* **Problem to work on**: In the listing below, tally the lines that hold "beside" and report that number by itself.

================================

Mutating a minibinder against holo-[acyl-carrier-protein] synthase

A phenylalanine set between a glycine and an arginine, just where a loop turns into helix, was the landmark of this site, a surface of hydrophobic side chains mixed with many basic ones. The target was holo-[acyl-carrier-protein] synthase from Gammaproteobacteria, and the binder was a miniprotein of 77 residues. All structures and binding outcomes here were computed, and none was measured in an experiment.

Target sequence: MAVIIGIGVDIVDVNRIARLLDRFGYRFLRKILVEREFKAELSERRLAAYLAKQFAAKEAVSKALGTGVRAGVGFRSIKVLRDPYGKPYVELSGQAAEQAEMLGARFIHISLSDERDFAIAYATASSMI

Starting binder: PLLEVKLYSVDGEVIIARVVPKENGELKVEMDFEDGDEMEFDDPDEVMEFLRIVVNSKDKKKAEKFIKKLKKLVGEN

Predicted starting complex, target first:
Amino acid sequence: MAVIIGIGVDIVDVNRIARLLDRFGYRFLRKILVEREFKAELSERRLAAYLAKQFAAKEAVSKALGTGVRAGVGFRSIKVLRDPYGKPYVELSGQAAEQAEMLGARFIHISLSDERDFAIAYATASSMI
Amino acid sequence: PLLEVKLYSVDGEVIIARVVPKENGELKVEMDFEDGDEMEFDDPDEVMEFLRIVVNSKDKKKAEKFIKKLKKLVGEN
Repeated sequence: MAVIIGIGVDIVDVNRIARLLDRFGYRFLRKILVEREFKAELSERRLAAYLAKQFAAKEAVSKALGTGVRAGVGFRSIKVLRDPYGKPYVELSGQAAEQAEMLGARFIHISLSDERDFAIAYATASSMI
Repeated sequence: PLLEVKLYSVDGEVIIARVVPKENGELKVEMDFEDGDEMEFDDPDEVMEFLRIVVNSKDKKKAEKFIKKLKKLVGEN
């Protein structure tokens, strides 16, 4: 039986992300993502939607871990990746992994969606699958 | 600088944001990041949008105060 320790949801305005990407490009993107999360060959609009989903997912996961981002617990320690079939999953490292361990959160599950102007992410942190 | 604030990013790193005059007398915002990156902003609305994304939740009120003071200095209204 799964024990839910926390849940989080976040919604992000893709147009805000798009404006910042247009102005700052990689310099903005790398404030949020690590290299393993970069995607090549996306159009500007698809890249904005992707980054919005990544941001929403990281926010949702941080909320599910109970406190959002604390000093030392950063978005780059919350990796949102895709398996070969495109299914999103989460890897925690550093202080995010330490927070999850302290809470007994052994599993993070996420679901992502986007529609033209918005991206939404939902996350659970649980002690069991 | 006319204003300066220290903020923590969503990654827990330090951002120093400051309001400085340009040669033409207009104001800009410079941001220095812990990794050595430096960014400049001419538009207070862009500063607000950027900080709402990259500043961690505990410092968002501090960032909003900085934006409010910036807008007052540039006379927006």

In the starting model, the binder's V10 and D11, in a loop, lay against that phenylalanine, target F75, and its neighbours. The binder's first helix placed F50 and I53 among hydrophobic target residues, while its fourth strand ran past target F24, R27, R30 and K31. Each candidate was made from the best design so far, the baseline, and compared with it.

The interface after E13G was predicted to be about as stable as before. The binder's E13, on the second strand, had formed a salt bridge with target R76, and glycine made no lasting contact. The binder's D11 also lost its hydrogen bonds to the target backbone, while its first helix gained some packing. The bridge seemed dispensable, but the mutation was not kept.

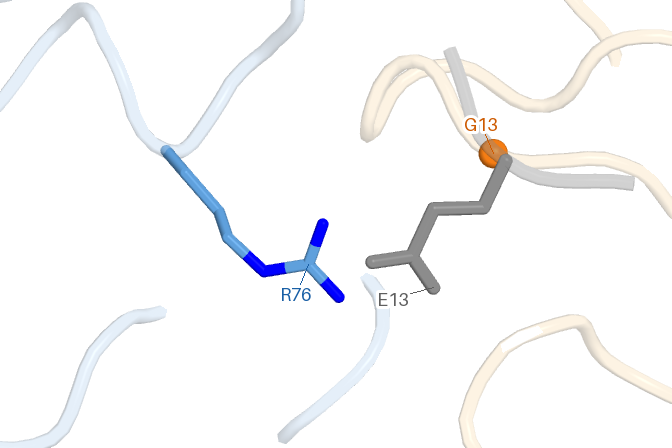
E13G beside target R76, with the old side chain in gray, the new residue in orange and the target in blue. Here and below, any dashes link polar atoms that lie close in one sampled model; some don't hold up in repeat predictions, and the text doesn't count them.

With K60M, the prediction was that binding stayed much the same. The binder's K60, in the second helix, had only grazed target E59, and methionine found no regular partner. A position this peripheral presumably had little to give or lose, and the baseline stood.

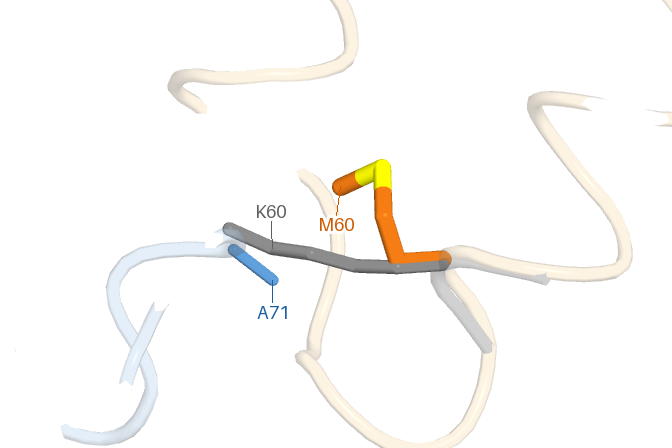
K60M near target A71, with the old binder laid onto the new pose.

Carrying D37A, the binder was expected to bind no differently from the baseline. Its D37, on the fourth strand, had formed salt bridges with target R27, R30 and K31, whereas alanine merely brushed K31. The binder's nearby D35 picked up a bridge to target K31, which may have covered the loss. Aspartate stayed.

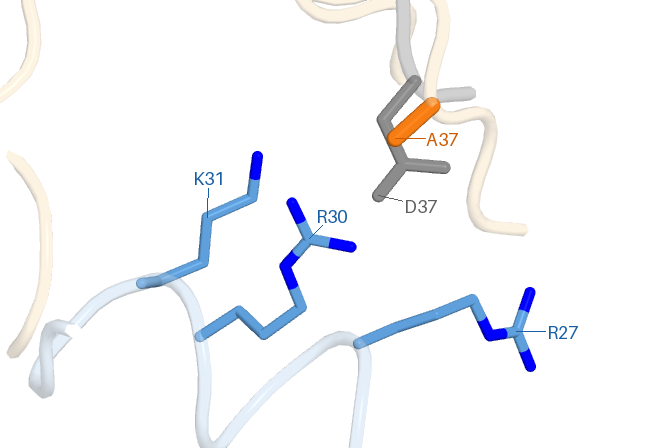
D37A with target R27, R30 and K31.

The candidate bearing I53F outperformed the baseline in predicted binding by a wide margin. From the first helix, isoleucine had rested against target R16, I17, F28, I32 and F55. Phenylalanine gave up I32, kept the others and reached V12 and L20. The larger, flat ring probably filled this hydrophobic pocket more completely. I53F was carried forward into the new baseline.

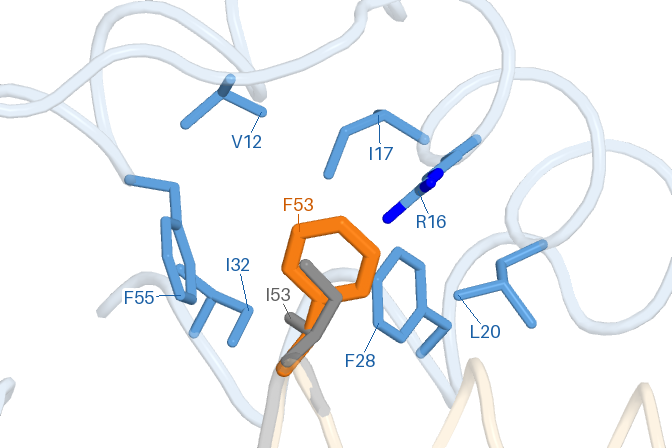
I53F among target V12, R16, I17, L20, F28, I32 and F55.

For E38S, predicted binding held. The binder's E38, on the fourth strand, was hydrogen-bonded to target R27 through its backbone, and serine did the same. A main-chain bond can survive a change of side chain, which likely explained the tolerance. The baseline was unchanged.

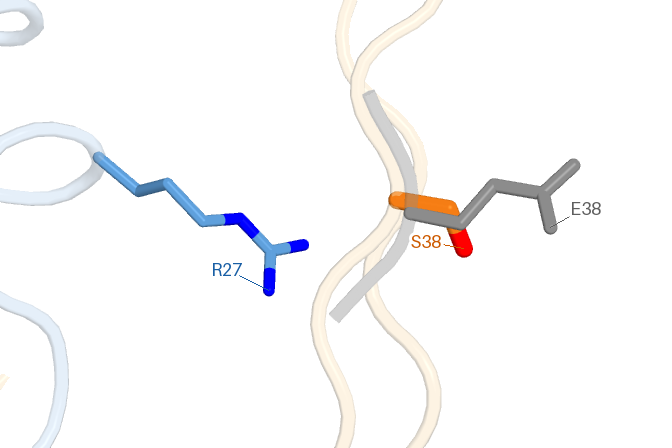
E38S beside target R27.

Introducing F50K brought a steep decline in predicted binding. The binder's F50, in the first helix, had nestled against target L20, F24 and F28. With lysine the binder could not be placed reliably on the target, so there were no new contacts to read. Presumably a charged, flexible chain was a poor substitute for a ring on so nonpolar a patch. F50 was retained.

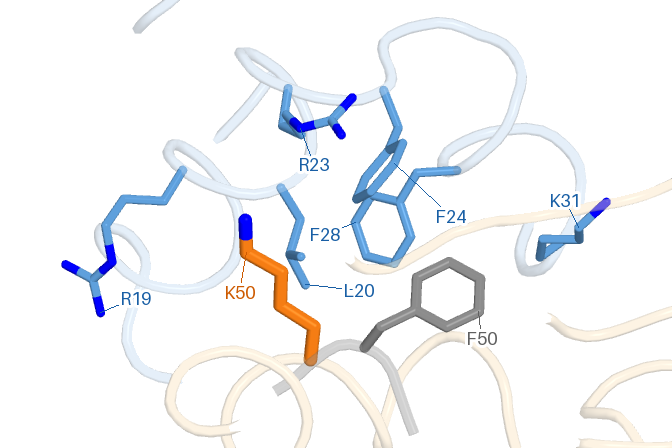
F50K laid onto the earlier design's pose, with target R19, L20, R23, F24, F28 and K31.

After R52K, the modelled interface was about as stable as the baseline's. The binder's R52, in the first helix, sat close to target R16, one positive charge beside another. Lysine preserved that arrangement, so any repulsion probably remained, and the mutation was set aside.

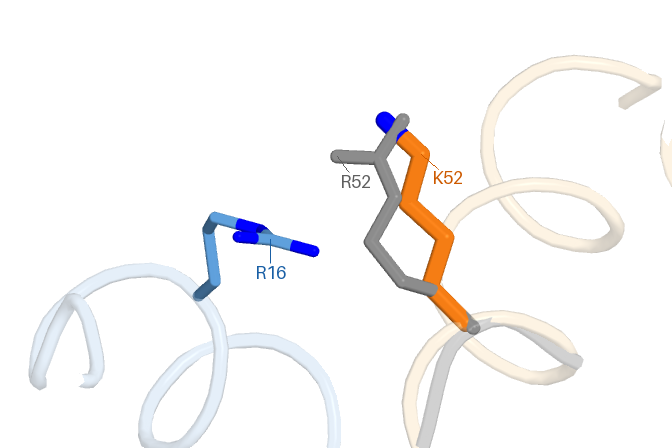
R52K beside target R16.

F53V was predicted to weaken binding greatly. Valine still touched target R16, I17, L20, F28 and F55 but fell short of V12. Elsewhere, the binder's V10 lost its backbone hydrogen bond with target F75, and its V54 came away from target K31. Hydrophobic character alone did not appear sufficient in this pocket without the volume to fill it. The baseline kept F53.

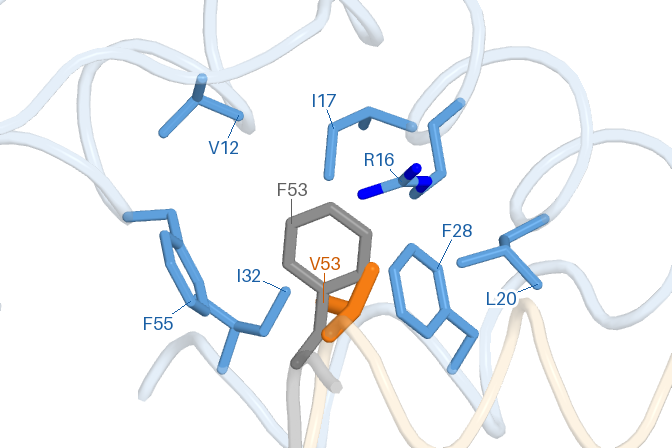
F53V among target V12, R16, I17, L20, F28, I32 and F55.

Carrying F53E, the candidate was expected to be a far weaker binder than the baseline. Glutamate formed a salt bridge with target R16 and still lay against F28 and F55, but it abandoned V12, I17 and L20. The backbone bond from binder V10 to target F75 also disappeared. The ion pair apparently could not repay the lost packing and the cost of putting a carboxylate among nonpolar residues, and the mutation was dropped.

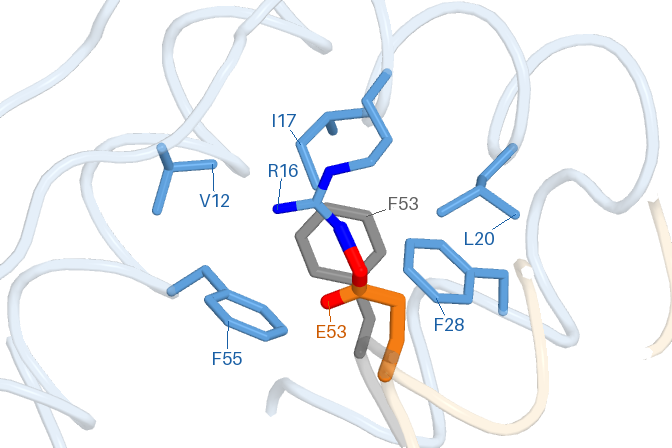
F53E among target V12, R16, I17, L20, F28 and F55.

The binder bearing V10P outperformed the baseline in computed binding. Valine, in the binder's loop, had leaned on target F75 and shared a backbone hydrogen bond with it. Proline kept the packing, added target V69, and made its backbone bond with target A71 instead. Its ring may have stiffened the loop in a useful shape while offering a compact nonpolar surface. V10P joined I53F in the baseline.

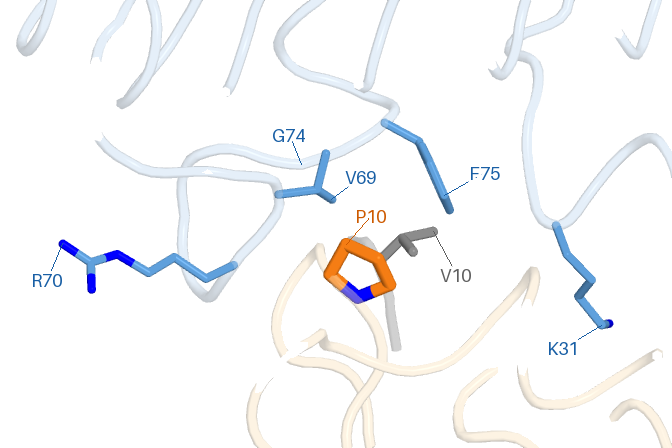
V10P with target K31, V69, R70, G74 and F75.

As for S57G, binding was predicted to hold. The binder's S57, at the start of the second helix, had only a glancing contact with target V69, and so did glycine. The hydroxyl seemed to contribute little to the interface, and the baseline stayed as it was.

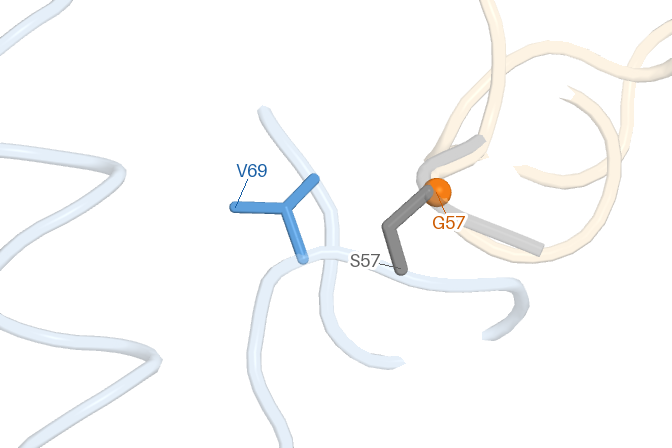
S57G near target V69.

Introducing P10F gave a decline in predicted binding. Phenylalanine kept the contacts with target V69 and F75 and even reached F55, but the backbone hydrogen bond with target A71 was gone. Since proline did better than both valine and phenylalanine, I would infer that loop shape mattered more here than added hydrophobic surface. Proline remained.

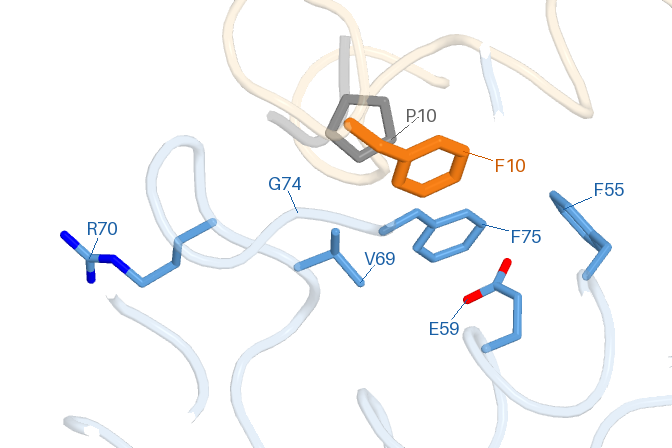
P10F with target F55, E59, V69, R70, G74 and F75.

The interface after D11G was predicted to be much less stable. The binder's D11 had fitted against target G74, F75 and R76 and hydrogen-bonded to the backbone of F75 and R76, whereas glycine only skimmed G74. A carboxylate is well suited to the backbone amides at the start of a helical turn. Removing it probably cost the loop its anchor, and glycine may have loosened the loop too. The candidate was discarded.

================================

* **Result below**: 4